O levantamento, feito pelo economista e professor da UFJF Fernando Agra, analisou 19 produtos que costumam ser usados no churrasco. Todos tiveram um aumento na casa dos dois dígitos desde junho de 2018.
Frango: 104,86%
Contrafilé: 80,77%
Alcatra: 69,16%
Arroz: 64,38%
Alho: 63,27%
Carne de porco: 56,89%
Maionese: 54,20%
Pimentão: 118,32%
O pesquisador utilizou os dados do Índice de Preços ao Consumidor Amplo (IPCA) do IBGE, que mede a inflação oficial do país.
Das razões para o aumento expressivo, Fernando explica que há diversos fatores para o crescimento dos preços. “A pandemia ocasionou um desarranjo na cadeia produtiva, diminuindo a oferta de alguns produtos e insumos, ela provocou uma alta expressiva no câmbio, o dólar alto estimula exportação, então o produtor da carne viu oportunidade em ganhar mais lá fora.
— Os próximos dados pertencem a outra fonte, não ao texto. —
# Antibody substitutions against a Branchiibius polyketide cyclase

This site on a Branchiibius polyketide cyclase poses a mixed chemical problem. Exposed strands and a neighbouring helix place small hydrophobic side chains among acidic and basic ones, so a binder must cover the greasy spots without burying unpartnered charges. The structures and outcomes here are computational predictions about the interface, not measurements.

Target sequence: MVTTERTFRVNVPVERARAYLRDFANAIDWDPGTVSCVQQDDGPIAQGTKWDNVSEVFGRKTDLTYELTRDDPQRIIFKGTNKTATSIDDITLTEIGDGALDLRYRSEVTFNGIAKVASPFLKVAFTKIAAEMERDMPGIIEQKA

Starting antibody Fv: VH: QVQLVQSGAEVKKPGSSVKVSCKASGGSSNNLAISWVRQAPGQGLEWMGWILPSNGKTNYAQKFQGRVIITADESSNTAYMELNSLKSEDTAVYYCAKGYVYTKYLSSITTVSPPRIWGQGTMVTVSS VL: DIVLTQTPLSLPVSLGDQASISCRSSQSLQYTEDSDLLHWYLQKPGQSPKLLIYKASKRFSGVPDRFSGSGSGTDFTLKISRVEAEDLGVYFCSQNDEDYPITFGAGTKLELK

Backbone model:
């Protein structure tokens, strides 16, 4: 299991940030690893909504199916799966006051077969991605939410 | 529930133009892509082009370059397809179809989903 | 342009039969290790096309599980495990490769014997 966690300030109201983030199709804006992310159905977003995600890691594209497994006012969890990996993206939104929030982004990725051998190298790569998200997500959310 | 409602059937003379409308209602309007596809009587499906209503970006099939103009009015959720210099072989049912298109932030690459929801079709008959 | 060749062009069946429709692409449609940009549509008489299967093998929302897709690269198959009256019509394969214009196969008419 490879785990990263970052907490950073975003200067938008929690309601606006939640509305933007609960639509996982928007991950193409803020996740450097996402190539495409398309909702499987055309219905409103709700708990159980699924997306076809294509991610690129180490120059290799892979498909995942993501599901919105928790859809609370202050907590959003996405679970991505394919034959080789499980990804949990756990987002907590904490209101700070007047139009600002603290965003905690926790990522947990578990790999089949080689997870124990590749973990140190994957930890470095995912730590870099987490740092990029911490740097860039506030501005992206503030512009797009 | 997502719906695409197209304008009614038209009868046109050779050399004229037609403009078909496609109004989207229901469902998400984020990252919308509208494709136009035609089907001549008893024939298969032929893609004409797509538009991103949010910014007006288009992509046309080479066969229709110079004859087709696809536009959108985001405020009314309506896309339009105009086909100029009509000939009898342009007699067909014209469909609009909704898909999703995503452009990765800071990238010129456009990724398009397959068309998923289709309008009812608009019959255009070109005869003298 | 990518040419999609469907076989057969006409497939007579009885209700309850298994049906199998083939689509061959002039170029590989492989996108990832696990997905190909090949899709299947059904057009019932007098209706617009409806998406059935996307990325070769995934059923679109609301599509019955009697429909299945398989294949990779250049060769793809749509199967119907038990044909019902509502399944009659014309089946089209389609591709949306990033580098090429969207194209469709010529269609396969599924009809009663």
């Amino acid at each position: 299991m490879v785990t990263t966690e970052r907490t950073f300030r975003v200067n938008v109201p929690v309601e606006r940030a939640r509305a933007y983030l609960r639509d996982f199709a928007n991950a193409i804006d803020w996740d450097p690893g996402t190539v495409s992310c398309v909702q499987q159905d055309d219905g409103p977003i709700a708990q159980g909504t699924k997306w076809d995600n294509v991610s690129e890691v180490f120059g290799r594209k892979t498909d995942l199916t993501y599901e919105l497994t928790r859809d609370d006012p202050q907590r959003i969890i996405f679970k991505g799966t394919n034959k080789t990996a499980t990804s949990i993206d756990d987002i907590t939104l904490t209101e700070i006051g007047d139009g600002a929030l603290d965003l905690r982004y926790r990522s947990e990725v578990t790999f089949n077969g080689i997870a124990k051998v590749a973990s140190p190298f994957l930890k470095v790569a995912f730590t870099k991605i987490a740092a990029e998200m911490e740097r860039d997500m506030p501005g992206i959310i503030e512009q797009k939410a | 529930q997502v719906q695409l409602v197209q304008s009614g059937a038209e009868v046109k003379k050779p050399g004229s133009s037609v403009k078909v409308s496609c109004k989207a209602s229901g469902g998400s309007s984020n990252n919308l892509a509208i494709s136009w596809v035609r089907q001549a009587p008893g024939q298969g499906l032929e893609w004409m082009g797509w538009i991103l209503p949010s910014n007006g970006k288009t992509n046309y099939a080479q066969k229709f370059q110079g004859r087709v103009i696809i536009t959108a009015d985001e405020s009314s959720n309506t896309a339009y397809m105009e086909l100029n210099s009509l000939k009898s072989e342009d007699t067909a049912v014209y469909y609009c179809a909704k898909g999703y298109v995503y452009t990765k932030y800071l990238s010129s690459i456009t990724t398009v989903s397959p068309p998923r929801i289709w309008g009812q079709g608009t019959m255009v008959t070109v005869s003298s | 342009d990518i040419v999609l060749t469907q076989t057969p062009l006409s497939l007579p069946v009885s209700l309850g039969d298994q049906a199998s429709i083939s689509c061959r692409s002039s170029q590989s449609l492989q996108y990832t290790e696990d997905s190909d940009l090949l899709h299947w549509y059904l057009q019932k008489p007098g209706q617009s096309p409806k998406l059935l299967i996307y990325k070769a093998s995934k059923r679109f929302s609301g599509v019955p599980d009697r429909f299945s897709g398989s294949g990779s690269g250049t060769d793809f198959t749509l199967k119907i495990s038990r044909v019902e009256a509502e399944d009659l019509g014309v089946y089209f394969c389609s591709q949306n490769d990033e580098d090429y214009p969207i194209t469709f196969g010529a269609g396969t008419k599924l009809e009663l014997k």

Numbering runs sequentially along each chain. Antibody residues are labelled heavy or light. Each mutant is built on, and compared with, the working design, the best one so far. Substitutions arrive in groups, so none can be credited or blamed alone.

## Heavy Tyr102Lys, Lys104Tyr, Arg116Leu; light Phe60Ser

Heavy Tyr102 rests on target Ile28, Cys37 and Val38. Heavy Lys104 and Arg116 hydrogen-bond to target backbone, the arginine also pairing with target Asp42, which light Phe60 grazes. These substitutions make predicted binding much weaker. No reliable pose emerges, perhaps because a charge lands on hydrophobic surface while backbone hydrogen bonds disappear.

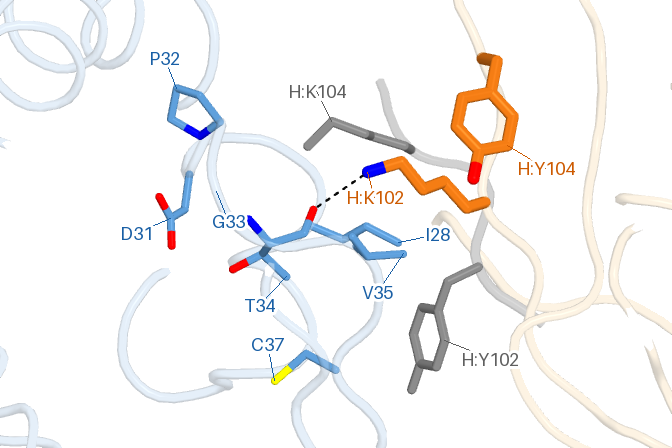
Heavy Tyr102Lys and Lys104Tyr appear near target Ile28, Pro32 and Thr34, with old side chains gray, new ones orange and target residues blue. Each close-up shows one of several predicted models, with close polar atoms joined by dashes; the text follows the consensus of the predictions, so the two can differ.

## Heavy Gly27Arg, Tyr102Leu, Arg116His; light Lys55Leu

Então, menos carne aqui no mercado, preço mais alto”, pontua.
E para Fernando, o dólar afeta de outra maneira o bolso do torcedor. “O dólar alto também gera o aumento no preço dos produtos importados. Junto a isso, a crise hídrica, além das questões climáticas. Juntando tudo isso, é uma tempestade perfeita que contribuiu na inflação dos alimentos e principalmente nos itens do churrasco”, lamenta.
As informações são do G1, Band e outras agências.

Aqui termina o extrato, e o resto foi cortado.